### Input
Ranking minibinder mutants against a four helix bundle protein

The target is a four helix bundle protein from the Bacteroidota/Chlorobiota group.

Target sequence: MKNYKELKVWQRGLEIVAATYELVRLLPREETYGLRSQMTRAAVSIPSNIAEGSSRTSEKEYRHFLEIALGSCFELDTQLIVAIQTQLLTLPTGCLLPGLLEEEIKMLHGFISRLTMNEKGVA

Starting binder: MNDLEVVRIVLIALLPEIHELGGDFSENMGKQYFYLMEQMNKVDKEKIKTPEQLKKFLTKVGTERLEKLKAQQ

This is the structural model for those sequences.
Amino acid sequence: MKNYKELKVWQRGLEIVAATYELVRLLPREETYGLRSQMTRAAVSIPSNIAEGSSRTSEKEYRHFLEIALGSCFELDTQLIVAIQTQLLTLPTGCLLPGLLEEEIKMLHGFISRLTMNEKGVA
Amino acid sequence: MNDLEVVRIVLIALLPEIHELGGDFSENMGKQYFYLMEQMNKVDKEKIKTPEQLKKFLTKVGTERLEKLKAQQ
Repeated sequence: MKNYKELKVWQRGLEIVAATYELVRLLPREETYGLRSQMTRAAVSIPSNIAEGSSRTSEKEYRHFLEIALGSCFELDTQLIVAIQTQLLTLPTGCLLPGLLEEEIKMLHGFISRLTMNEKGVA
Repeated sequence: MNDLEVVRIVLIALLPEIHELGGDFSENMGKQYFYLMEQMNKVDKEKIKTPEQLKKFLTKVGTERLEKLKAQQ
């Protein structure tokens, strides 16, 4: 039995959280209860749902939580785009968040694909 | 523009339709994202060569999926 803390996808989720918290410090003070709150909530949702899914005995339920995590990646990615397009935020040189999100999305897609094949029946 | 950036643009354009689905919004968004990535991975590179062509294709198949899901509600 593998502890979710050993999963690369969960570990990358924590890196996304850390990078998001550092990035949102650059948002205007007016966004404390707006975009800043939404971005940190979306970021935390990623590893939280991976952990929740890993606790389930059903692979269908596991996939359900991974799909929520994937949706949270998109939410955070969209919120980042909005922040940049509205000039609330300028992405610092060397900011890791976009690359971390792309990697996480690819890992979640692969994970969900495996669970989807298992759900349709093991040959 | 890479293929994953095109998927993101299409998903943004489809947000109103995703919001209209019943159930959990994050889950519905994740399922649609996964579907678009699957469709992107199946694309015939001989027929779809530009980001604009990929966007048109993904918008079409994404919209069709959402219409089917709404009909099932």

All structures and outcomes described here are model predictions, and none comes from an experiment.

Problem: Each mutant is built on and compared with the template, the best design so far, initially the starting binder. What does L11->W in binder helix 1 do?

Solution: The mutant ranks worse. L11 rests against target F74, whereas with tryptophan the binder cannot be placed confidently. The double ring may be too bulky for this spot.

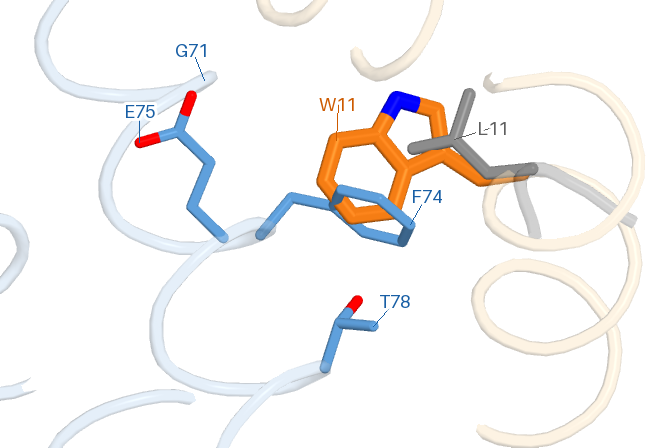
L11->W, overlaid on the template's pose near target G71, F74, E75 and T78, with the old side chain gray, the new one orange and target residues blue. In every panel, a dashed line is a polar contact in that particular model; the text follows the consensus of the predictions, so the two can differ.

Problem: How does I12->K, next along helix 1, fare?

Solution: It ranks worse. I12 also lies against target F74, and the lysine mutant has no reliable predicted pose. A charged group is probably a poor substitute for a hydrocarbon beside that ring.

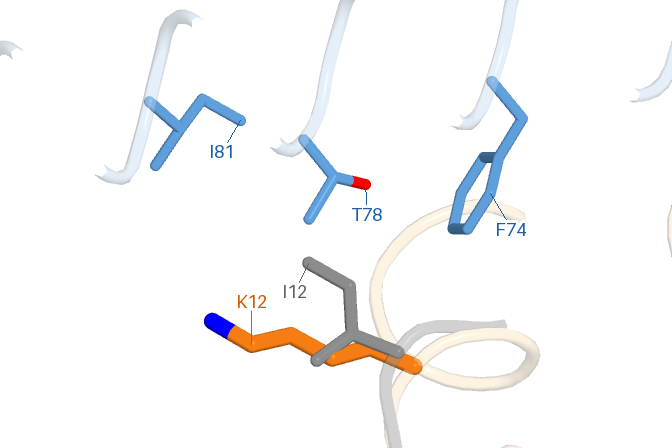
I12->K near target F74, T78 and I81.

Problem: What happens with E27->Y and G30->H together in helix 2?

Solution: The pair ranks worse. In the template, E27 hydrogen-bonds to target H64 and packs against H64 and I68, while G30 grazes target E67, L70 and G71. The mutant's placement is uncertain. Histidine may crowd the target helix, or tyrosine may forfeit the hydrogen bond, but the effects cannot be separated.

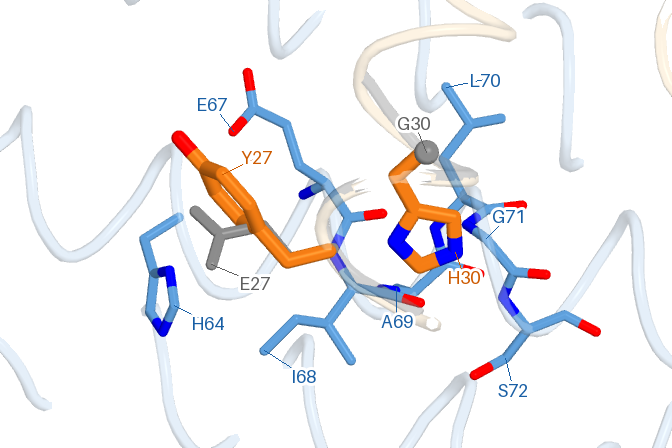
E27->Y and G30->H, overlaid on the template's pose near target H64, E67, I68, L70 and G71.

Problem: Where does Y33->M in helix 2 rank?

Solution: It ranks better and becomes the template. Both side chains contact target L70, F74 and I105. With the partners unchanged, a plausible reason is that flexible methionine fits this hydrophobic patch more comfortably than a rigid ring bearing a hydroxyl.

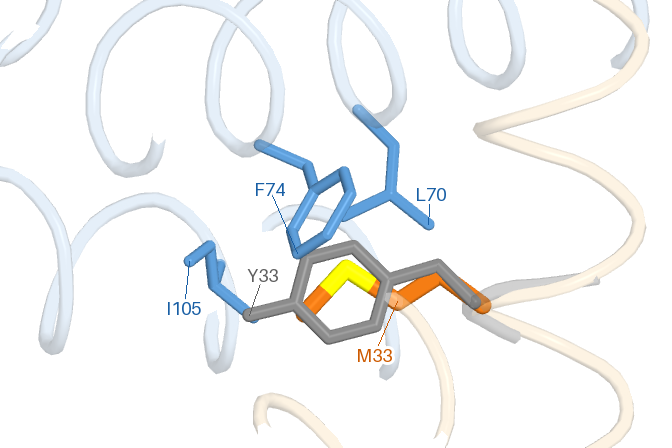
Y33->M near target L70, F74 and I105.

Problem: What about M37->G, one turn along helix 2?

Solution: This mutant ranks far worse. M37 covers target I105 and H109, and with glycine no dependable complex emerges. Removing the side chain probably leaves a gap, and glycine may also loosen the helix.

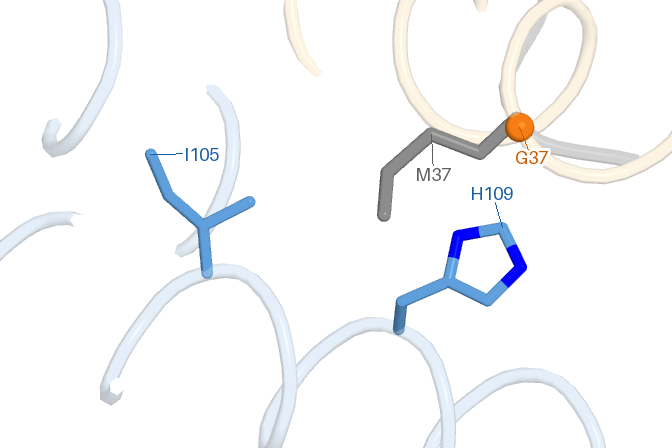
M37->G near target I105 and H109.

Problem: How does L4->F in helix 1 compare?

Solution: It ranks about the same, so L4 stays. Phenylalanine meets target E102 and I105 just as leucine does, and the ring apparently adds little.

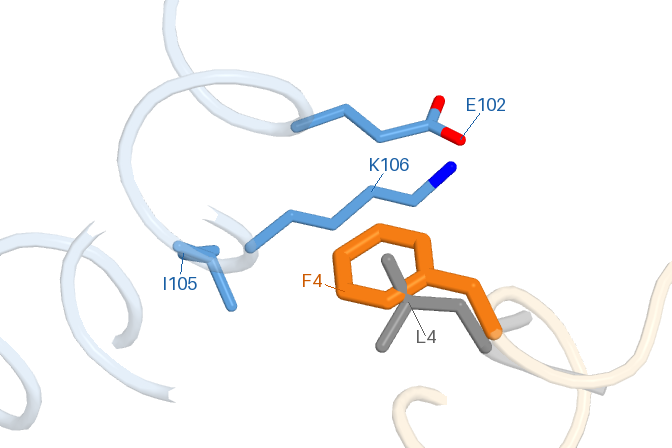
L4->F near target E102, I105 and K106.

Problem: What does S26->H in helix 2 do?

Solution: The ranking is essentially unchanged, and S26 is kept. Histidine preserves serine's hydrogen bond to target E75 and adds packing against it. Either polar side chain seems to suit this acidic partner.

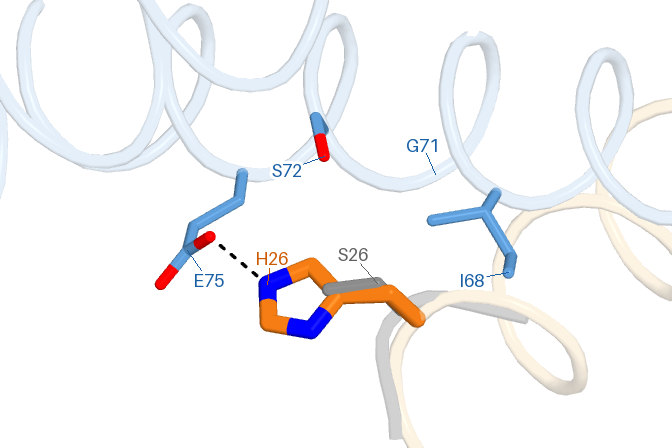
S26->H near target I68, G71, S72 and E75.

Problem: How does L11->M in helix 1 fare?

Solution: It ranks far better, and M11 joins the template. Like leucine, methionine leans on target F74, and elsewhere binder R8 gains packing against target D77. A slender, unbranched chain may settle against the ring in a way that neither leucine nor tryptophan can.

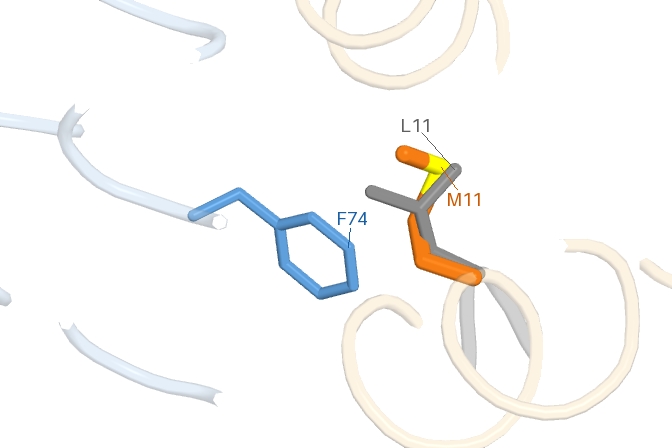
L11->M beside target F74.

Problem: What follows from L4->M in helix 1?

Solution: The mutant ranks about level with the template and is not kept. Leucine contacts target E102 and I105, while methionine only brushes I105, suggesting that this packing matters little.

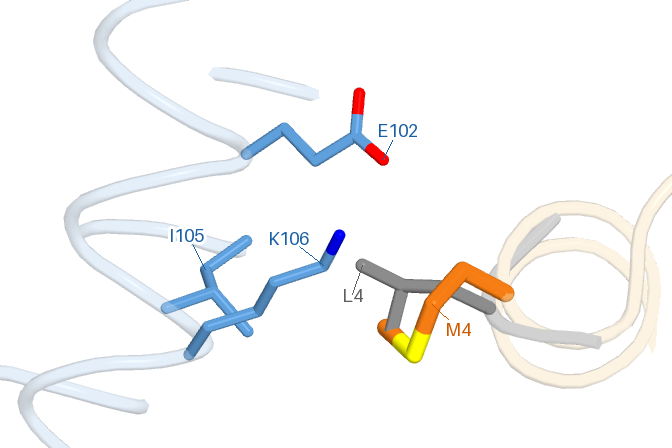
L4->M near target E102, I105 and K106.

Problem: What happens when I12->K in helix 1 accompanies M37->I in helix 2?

### What the task requires
All lines from the one containing "Problem: How does L4->F in helix 1 compare?" through the end of the entries above must be given again exactly, with every picture omitted.

### Exercise output
Problem: How does L4->F in helix 1 compare?

Solution: It ranks about the same, so L4 stays. Phenylalanine meets target E102 and I105 just as leucine does, and the ring apparently adds little.

L4->F near target E102, I105 and K106.

Problem: What does S26->H in helix 2 do?

Solution: The ranking is essentially unchanged, and S26 is kept. Histidine preserves serine's hydrogen bond to target E75 and adds packing against it. Either polar side chain seems to suit this acidic partner.

S26->H near target I68, G71, S72 and E75.

Problem: How does L11->M in helix 1 fare?

Solution: It ranks far better, and M11 joins the template. Like leucine, methionine leans on target F74, and elsewhere binder R8 gains packing against target D77. A slender, unbranched chain may settle against the ring in a way that neither leucine nor tryptophan can.

L11->M beside target F74.

Problem: What follows from L4->M in helix 1?

Solution: The mutant ranks about level with the template and is not kept. Leucine contacts target E102 and I105, while methionine only brushes I105, suggesting that this packing matters little.

L4->M near target E102, I105 and K106.

Problem: What happens when I12->K in helix 1 accompanies M37->I in helix 2?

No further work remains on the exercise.